Researchers have achieved macroscopic levitated rotors spinning freely for ten hours at room temperature, a milestone that significantly surpasses the coherence times of quantum rotors to date. This advance relies on suspending micrometric objects using optical and magnetic fields, minimizing friction and enabling the study of quantum mechanics in larger-scale systems. The ability to maintain rotation for such extended periods opens new avenues for exploring quantum phenomena in objects approaching the macroscopic world, an area where decoherence is usually a formidable obstacle.
The experiment uses highly oriented pyrolytic graphite (HOPG) rotors 300 µm in diameter, levitated in a partial vacuum of 10⁻⁶ mbar. Rotation is initiated by a laser and maintained in an environment where residual friction is drastically reduced. The key to success lies in the combination of optical and magnetic levitation, which allows for almost perfect isolation from the environment, preventing energy losses due to air resistance or mechanical supports. This precise control over the rotor is essential for observing its long-term behavior and for future quantum manipulations.

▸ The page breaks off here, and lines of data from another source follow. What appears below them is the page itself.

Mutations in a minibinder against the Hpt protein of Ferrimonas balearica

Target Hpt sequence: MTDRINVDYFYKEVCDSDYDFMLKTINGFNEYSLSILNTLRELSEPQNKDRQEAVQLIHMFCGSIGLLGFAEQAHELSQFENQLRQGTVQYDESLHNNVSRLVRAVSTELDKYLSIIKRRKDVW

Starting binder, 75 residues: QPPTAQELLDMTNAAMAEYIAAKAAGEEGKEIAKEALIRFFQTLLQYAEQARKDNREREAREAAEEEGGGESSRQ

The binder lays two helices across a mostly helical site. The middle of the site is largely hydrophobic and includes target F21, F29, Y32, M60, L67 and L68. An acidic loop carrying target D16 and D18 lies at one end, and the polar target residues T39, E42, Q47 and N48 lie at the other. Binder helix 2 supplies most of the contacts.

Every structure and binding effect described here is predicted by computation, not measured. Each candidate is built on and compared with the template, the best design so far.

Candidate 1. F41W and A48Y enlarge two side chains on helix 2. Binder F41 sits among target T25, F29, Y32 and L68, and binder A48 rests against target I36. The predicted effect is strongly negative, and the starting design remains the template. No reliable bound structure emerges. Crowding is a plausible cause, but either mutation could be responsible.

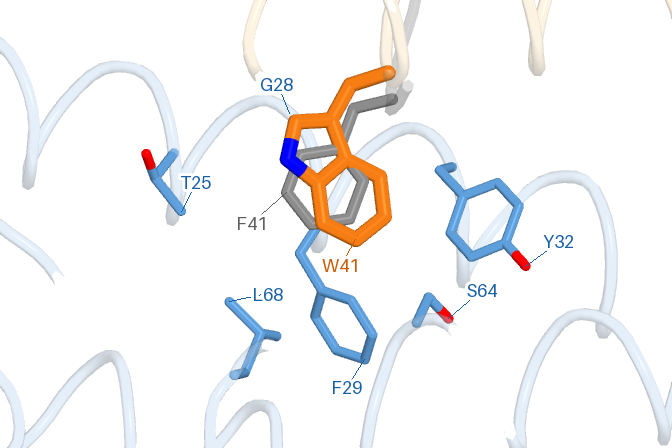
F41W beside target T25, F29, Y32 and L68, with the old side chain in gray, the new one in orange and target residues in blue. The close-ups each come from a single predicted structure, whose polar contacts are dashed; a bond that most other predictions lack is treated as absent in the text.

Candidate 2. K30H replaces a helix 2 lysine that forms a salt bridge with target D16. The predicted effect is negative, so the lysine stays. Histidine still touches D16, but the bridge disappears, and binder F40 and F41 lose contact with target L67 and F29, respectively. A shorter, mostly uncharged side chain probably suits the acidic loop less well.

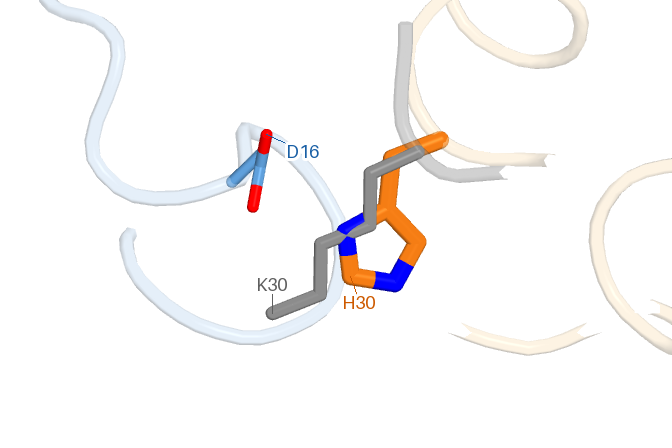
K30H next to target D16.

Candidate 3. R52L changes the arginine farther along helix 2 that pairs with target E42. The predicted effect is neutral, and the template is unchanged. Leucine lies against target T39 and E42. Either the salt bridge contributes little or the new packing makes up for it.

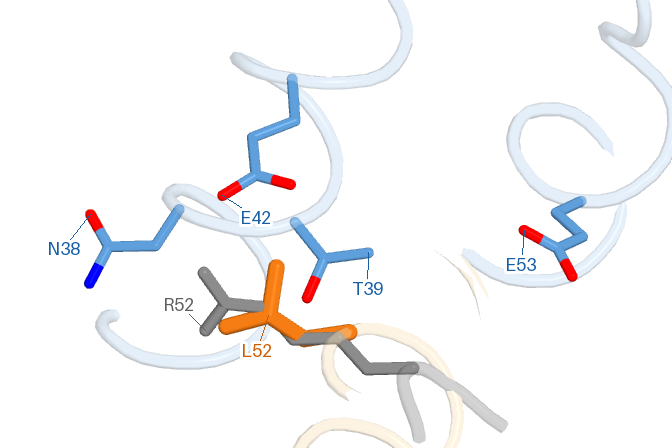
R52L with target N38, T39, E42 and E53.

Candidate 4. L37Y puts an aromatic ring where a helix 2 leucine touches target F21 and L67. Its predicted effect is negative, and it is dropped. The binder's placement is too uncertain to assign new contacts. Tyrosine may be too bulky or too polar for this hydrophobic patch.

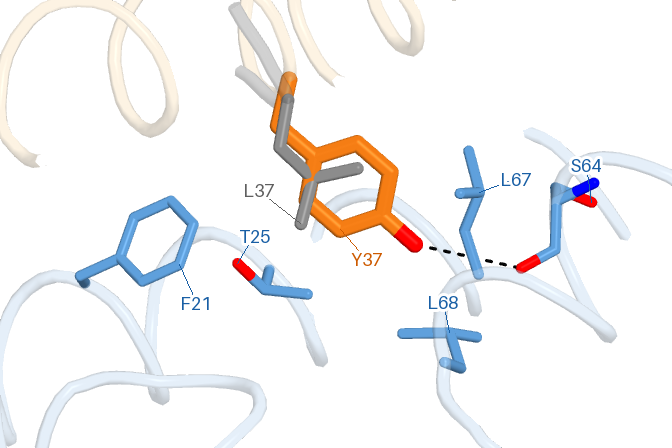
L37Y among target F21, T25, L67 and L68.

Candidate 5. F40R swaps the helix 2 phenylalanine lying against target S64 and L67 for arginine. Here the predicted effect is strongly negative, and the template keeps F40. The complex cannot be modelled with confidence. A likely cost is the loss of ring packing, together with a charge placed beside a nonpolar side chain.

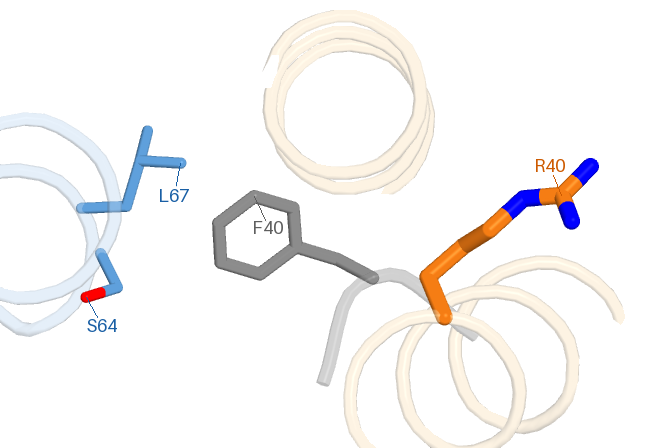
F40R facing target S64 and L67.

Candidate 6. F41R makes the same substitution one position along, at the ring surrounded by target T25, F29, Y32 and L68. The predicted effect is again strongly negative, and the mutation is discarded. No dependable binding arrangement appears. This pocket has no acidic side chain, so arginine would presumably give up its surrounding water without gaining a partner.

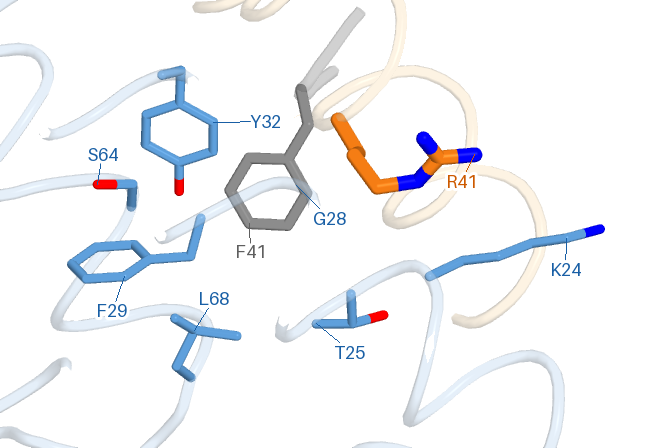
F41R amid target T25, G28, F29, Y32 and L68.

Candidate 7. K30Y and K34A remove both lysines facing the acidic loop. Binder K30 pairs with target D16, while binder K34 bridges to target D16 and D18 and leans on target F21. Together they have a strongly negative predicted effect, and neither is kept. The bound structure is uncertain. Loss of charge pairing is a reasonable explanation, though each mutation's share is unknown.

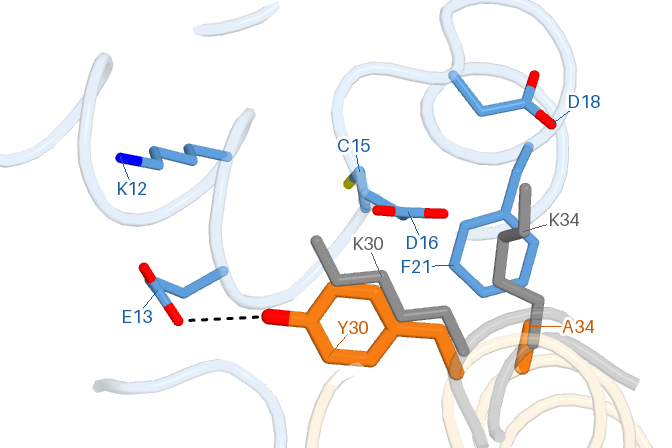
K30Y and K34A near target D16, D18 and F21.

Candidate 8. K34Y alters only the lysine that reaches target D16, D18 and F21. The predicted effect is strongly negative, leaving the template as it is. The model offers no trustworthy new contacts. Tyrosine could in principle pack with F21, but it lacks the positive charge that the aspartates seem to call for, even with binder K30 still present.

This achievement is crucial for the development of ultra-precise sensors and for exploring the boundary between quantum and classical mechanics. The ability to maintain coherence in macroscopic systems for such a long time could lead to the creation of more sensitive quantum gyroscopes or to the experimental verification of quantum gravity theories that predict effects on massive objects. Furthermore, it opens the door to investigating decoherence in complex systems, a fundamental step for quantum computing and metrology.